In an acceptance speech that lasted 3o minutes, Dylan told the crowd: “Critics have been giving me a hard time since day one. Critics say I can’t sing.”
“I croak. Sound like a frog. Why don’t critics say that same thing about Tom Waits? Critics say my voice is shot. That I have no voice. Why don’t they say those things about Leonard Cohen? Why do I get special treatment? Critics say I can’t carry a tune and I talk my way through a song. Really? I’ve never heard that said about Lou Reed. Why does he get to go scot-free?”
He moved on to talk about Nina Simone: “I used to cross paths with her in New York City in the Village Gate nightclub. She was an artist I definitely looked up to. She recorded some of my songs that she learned directly from me, sitting in a dressing room. She was an overwhelming artist, piano player and singer. Very strong woman, very outspoken and dynamite to see perform. That she was recording my songs validated everything that I was about. Nina was the kind of artist that I loved and admired.”
Recalling his time with Jimi Hendrix, Dylan said: Oh, and can’t forget Jimi Hendrix. “I actually saw Jimi Hendrix perform when he was in a band called Jimmy James and the Blue Flames – something like that. And Jimi didn’t even sing. He was just the guitar player.

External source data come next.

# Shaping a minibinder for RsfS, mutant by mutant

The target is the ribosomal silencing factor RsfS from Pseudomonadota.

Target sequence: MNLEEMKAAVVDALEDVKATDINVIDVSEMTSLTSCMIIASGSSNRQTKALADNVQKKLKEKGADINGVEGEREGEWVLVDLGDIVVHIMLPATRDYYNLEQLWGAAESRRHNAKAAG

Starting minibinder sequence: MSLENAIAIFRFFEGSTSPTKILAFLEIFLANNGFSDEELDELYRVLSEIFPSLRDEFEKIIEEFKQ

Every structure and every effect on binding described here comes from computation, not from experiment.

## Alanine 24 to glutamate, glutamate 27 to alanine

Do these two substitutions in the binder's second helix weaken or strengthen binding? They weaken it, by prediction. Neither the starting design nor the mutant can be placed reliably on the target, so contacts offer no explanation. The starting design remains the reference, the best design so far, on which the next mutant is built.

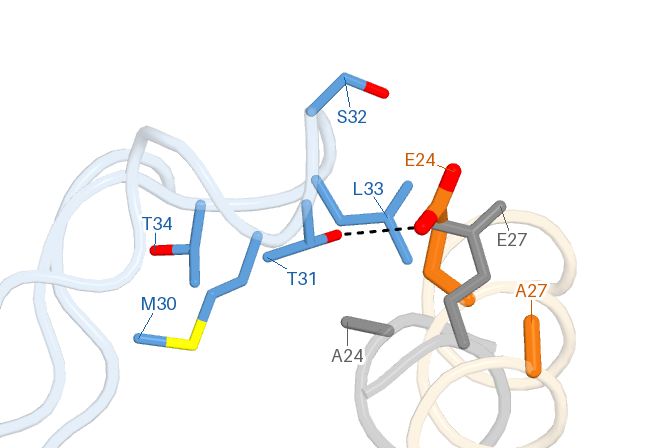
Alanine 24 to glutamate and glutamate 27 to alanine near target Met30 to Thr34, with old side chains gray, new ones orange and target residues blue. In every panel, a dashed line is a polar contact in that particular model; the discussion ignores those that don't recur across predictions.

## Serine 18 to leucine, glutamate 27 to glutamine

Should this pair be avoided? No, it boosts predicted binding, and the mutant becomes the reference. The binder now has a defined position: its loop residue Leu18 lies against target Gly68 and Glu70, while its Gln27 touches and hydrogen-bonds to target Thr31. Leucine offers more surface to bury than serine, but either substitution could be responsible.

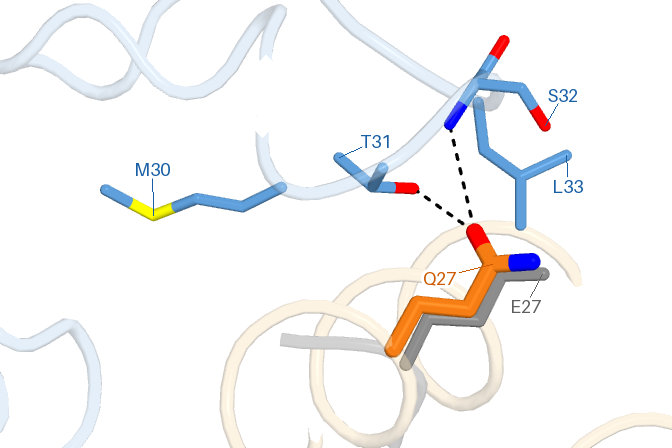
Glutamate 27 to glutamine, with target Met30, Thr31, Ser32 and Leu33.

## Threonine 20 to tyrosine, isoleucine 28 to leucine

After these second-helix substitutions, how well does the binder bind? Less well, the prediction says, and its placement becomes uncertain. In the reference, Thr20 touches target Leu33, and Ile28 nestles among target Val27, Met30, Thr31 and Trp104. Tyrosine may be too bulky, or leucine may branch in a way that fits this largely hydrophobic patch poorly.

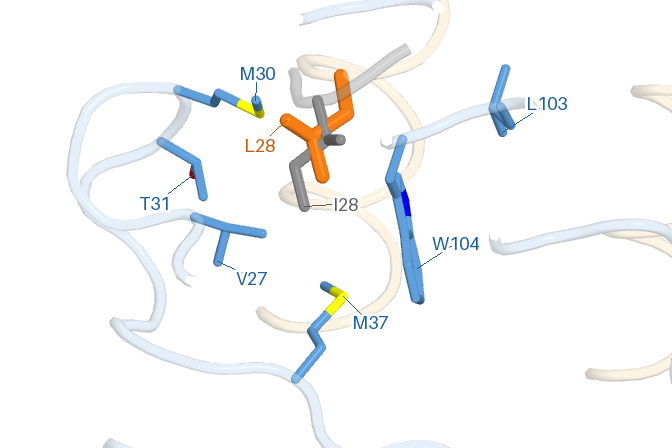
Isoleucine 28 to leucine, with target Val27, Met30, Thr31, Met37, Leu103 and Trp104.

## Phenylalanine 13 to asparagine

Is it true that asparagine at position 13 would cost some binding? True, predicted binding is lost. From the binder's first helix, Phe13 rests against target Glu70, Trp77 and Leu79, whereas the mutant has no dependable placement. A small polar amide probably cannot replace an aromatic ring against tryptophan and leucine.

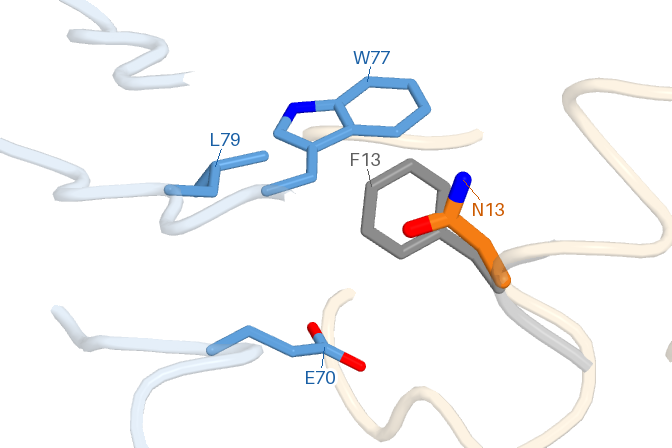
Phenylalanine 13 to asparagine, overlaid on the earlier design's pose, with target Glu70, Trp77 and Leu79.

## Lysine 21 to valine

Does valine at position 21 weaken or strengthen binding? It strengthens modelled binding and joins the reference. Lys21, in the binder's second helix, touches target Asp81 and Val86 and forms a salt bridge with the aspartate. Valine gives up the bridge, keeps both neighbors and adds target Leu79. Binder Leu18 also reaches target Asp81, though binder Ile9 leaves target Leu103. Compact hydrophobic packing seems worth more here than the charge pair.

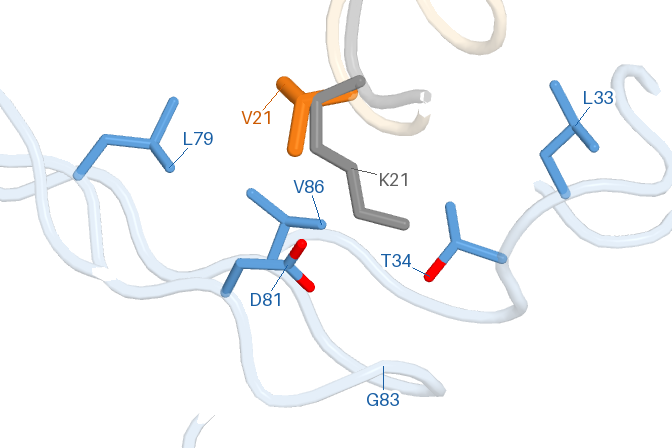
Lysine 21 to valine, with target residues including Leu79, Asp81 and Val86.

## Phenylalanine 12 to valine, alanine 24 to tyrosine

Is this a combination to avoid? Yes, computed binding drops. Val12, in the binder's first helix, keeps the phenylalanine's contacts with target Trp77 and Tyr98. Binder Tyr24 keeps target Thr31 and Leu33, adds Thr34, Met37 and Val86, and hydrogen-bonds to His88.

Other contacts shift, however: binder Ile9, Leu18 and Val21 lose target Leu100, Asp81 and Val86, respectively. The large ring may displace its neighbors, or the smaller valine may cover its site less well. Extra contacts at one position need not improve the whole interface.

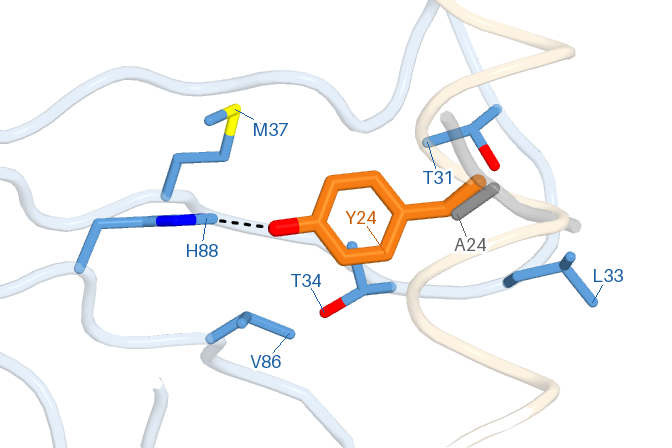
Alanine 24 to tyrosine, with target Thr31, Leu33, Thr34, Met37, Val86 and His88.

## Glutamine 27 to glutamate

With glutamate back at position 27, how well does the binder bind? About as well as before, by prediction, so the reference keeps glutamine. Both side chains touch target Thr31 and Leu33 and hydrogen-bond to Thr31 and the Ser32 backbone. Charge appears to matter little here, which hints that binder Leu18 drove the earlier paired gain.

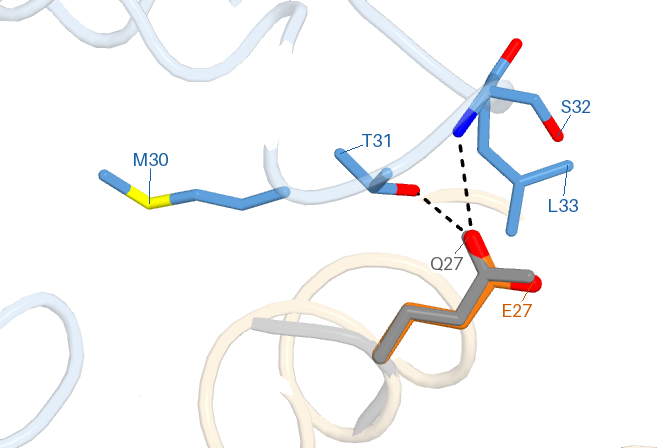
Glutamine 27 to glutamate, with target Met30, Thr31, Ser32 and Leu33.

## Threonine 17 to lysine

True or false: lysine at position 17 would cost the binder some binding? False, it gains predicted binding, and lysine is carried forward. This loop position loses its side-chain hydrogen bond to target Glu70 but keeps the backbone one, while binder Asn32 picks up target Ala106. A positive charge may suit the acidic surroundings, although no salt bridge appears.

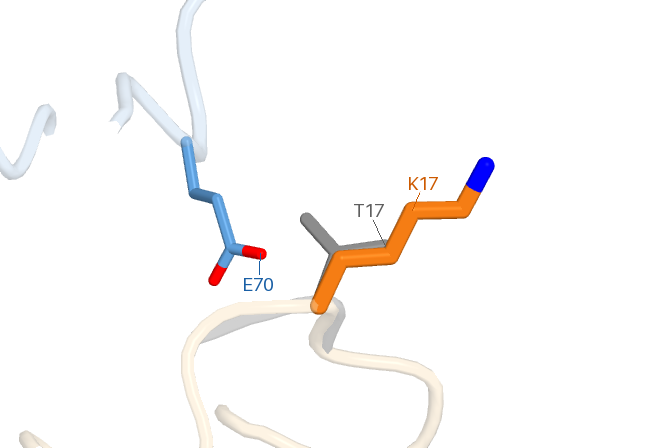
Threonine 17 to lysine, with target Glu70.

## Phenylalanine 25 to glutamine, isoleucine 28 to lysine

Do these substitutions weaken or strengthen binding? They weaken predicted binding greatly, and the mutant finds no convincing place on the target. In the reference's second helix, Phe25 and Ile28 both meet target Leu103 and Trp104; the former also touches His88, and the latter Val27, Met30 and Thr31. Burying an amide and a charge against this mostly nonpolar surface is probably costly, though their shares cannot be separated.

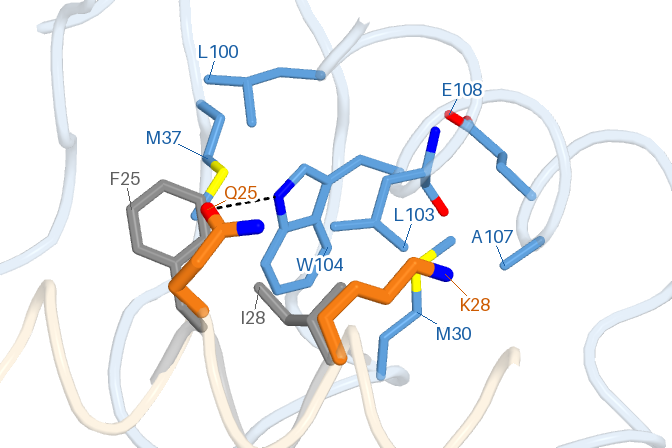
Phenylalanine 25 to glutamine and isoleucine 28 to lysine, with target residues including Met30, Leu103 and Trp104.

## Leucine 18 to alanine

After he became famous, he took some small songs of mine that nobody paid any attention to and pumped them up into the outer limits of the stratosphere and turned them all into classics. I have to thank Jimi, too. I wish he was here.”
Dylan also discussed working with Johnny Cash in the early sixties: “Johnny Cash recorded some of my songs early on, too, I met him in about ’63, when he was all skin and bones. He traveled long. He traveled hard. But he was a hero of mine. I heard many of his songs growing up. I knew them better than I knew my own. “Big River,” “I Walk the Line.” “How High’s The Water, Mama?” I wrote “It’s Alright Ma (I’m Only Bleeding)” with that song reverberating inside my head. I still ask, “How high is the water, mama?”